» Exercise description
From the line containing "## The CDR2 and CDR3 loops" to the last line of the records below, transcribe everything exactly, pictures excluded.

══════════

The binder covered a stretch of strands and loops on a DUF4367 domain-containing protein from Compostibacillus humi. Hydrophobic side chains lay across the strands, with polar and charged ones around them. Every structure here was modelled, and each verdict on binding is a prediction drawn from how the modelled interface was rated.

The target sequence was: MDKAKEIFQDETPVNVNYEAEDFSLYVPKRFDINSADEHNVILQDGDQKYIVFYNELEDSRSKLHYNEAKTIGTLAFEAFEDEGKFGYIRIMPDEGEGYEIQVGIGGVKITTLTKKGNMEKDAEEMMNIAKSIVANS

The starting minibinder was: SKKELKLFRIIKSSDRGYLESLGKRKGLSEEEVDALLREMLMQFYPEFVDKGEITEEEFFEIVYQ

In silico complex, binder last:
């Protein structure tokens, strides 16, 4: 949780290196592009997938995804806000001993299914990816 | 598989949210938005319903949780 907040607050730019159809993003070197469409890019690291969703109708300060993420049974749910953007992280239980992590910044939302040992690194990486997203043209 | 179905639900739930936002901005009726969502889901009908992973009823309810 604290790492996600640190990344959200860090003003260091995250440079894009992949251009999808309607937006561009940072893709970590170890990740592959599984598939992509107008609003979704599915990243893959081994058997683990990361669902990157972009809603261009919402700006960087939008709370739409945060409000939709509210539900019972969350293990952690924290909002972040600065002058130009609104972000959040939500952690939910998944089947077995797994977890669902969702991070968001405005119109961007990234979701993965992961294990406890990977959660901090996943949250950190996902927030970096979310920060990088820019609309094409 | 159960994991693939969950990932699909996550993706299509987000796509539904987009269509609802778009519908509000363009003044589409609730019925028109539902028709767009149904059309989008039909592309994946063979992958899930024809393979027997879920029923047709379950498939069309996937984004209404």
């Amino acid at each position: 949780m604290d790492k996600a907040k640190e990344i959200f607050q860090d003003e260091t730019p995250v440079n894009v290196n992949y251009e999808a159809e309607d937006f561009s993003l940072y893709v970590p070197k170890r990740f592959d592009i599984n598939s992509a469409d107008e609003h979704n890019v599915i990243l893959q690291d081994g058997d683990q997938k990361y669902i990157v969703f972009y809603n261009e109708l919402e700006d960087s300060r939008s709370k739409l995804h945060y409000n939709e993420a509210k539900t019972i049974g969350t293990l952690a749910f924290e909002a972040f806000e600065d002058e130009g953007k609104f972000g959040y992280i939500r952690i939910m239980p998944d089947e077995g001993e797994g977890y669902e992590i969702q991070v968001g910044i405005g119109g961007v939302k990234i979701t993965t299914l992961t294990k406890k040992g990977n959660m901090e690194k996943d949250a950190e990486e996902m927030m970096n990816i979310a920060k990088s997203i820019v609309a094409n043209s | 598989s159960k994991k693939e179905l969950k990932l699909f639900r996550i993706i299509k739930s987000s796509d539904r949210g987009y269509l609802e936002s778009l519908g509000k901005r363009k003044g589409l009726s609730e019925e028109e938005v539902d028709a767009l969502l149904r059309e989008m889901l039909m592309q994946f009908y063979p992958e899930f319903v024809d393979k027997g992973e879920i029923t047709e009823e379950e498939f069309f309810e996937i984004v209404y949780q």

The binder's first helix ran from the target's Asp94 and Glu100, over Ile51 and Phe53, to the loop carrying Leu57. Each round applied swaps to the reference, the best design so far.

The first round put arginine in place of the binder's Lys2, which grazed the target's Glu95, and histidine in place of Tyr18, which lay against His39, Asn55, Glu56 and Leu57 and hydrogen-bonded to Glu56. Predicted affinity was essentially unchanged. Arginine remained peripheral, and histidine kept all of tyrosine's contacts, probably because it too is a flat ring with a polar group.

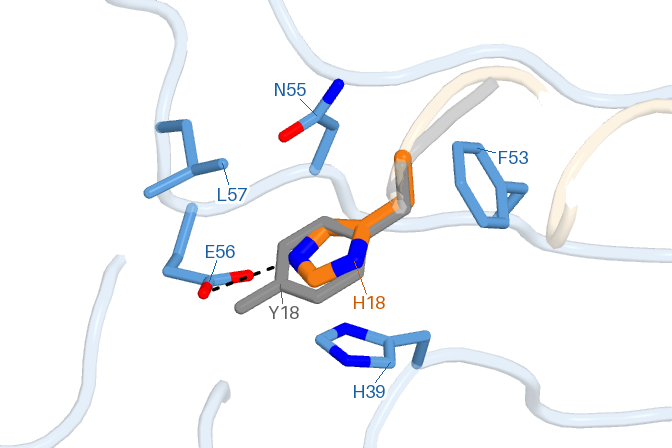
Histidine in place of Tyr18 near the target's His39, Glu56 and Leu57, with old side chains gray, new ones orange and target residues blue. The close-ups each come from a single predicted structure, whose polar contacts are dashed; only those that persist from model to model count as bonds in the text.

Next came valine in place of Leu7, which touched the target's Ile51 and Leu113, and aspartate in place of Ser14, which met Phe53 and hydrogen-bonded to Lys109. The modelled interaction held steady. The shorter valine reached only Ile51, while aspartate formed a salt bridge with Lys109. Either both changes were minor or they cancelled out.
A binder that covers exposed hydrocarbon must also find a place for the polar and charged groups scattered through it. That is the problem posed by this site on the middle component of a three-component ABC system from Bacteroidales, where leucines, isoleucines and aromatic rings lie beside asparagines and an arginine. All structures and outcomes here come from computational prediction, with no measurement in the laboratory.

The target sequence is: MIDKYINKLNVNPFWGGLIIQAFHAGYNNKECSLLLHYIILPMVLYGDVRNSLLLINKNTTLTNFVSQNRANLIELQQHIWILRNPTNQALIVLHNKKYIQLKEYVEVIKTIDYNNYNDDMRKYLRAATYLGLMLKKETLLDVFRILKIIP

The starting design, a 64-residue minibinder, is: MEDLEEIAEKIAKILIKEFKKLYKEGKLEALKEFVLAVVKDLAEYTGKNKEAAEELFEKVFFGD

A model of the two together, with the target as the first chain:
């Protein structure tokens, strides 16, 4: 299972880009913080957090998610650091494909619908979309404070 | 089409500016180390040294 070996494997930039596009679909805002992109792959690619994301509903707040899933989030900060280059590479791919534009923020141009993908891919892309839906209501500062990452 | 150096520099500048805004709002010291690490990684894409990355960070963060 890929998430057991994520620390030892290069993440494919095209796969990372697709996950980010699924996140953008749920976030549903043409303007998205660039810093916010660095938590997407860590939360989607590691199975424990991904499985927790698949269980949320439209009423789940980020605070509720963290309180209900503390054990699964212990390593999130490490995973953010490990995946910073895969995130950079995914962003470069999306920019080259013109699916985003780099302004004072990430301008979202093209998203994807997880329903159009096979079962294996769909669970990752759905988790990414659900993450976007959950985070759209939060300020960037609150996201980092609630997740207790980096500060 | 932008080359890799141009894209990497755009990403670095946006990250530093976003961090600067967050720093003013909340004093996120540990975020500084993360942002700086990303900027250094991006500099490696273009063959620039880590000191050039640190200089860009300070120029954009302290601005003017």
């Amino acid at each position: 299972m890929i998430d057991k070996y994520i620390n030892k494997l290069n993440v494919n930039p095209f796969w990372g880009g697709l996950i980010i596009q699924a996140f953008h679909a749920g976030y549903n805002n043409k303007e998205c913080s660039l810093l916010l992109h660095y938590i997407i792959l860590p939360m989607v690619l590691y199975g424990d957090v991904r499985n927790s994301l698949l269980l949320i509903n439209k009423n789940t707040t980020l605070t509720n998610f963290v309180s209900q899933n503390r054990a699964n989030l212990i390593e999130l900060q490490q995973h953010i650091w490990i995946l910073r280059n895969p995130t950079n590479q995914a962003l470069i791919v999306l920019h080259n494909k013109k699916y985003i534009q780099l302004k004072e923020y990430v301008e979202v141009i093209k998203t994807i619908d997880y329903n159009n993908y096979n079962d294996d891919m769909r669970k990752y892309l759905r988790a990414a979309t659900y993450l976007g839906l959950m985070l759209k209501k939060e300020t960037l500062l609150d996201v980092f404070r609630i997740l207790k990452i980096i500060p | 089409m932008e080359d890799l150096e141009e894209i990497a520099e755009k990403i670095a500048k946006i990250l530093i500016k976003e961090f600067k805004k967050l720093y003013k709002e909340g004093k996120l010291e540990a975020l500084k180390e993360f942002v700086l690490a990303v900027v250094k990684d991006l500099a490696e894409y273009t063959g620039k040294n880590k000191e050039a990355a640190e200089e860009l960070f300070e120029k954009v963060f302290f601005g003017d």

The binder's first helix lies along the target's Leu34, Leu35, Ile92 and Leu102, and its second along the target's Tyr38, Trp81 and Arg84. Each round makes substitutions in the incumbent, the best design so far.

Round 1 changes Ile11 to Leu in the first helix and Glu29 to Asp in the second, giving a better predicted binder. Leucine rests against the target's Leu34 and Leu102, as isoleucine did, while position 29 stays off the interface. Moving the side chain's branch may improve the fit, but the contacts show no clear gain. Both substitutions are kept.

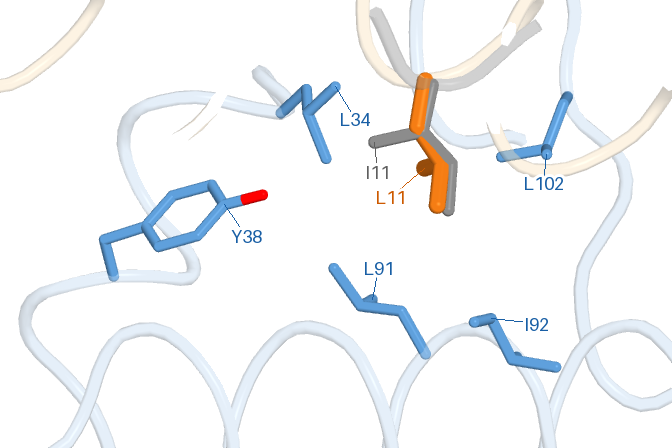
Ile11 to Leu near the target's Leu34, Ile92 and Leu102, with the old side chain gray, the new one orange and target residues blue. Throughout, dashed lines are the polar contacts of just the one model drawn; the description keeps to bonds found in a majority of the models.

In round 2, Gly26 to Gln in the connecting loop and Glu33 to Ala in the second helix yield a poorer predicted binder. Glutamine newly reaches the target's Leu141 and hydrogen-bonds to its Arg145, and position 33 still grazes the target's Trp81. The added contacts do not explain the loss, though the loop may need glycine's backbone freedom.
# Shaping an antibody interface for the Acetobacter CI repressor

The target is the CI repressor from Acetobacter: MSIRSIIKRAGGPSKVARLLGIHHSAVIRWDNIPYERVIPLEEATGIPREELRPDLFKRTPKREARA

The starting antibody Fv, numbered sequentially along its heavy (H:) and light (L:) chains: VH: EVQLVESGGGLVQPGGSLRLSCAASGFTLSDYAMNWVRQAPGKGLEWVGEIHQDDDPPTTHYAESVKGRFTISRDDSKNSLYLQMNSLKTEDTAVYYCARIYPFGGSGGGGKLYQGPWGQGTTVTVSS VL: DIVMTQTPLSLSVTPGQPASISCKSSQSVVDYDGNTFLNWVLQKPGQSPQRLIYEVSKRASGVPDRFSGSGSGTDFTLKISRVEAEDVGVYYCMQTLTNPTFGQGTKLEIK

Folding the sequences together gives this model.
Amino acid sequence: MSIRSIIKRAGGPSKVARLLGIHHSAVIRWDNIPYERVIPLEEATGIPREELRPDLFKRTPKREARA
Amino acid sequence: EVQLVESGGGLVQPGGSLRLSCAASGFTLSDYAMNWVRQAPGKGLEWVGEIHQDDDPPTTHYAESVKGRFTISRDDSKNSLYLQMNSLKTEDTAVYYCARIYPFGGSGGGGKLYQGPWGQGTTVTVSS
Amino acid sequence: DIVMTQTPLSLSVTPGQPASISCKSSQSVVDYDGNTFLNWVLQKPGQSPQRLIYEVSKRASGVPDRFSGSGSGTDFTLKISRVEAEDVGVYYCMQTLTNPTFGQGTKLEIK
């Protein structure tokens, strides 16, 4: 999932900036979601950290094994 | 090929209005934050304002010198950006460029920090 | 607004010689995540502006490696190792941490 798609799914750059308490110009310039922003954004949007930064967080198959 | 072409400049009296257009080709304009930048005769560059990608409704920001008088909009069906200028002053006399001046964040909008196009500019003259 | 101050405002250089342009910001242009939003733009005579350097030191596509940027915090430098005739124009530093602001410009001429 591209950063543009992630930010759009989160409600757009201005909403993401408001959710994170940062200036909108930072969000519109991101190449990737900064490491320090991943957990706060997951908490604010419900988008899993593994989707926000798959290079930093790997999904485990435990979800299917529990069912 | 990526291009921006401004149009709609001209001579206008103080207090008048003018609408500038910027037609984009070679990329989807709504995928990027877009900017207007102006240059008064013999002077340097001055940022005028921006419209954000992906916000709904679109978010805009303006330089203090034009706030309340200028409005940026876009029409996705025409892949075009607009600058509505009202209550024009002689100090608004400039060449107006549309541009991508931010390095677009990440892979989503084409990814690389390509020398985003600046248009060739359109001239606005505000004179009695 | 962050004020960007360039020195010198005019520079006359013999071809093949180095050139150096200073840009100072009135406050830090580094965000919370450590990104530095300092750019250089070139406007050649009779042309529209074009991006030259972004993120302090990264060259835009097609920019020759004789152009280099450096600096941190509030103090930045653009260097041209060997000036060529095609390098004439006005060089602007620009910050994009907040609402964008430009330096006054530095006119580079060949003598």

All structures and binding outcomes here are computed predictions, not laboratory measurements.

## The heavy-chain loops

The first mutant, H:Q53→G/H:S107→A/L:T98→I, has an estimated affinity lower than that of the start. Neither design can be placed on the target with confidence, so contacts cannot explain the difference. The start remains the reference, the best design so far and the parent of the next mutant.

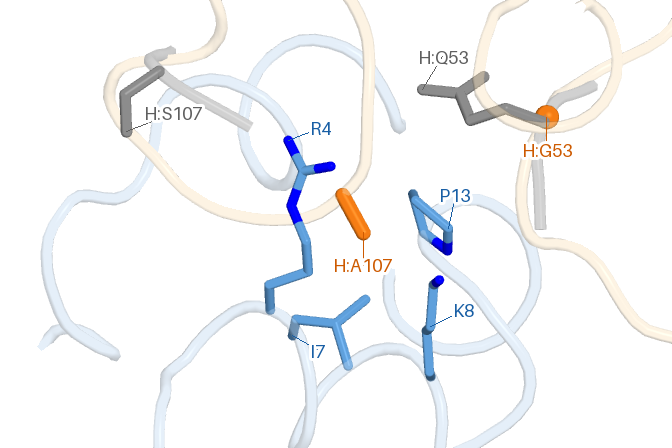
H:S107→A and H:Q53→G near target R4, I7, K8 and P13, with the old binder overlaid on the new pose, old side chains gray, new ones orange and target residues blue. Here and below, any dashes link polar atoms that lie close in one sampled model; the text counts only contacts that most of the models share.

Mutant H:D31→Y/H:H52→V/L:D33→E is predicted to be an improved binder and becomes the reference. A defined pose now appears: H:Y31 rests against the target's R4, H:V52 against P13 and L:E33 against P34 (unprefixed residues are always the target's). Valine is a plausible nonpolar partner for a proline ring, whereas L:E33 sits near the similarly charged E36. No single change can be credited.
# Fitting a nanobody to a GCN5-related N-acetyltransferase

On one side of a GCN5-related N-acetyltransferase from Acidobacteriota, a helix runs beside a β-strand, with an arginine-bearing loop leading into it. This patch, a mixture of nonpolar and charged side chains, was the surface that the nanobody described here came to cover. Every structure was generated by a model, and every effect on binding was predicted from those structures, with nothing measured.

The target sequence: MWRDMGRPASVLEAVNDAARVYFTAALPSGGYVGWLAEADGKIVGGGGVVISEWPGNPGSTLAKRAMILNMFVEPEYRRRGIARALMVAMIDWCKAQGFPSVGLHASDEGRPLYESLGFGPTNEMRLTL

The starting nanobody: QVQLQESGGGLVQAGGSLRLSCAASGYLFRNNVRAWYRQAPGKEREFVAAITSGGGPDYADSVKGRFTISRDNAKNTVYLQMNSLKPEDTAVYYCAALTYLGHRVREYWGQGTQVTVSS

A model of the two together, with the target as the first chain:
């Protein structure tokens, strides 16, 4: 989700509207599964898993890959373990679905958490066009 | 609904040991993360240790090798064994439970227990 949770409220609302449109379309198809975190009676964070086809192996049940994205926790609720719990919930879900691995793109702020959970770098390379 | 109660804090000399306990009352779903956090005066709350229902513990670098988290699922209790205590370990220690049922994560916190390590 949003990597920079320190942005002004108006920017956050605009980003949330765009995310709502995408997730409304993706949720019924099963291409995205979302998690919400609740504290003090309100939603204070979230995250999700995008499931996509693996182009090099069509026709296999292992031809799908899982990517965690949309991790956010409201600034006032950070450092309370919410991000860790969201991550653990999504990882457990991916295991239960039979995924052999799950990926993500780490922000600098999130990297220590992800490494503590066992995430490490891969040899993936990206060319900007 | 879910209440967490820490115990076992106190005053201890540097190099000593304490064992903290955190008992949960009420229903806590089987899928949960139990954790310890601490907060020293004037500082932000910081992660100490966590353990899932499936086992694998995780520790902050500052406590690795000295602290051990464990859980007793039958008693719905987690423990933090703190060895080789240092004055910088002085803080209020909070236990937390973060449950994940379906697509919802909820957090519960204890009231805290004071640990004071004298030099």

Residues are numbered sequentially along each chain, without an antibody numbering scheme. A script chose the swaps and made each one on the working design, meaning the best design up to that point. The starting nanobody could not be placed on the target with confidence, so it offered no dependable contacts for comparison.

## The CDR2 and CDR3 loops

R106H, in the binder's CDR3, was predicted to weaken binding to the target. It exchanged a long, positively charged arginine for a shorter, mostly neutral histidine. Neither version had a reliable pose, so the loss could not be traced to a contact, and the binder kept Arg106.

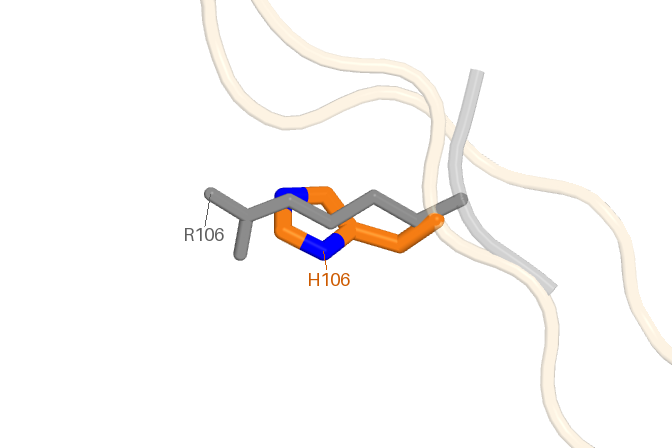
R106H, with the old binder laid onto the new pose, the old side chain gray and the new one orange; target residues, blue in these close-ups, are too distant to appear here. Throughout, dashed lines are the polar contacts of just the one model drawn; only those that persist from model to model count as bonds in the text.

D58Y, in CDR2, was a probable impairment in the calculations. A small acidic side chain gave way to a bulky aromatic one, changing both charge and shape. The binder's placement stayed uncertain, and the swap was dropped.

══════════

» Written reply
## The CDR2 and CDR3 loops

R106H, in the binder's CDR3, was predicted to weaken binding to the target. It exchanged a long, positively charged arginine for a shorter, mostly neutral histidine. Neither version had a reliable pose, so the loss could not be traced to a contact, and the binder kept Arg106.

R106H, with the old binder laid onto the new pose, the old side chain gray and the new one orange; target residues, blue in these close-ups, are too distant to appear here. Throughout, dashed lines are the polar contacts of just the one model drawn; only those that persist from model to model count as bonds in the text.

D58Y, in CDR2, was a probable impairment in the calculations. A small acidic side chain gave way to a bulky aromatic one, changing both charge and shape. The binder's placement stayed uncertain, and the swap was dropped.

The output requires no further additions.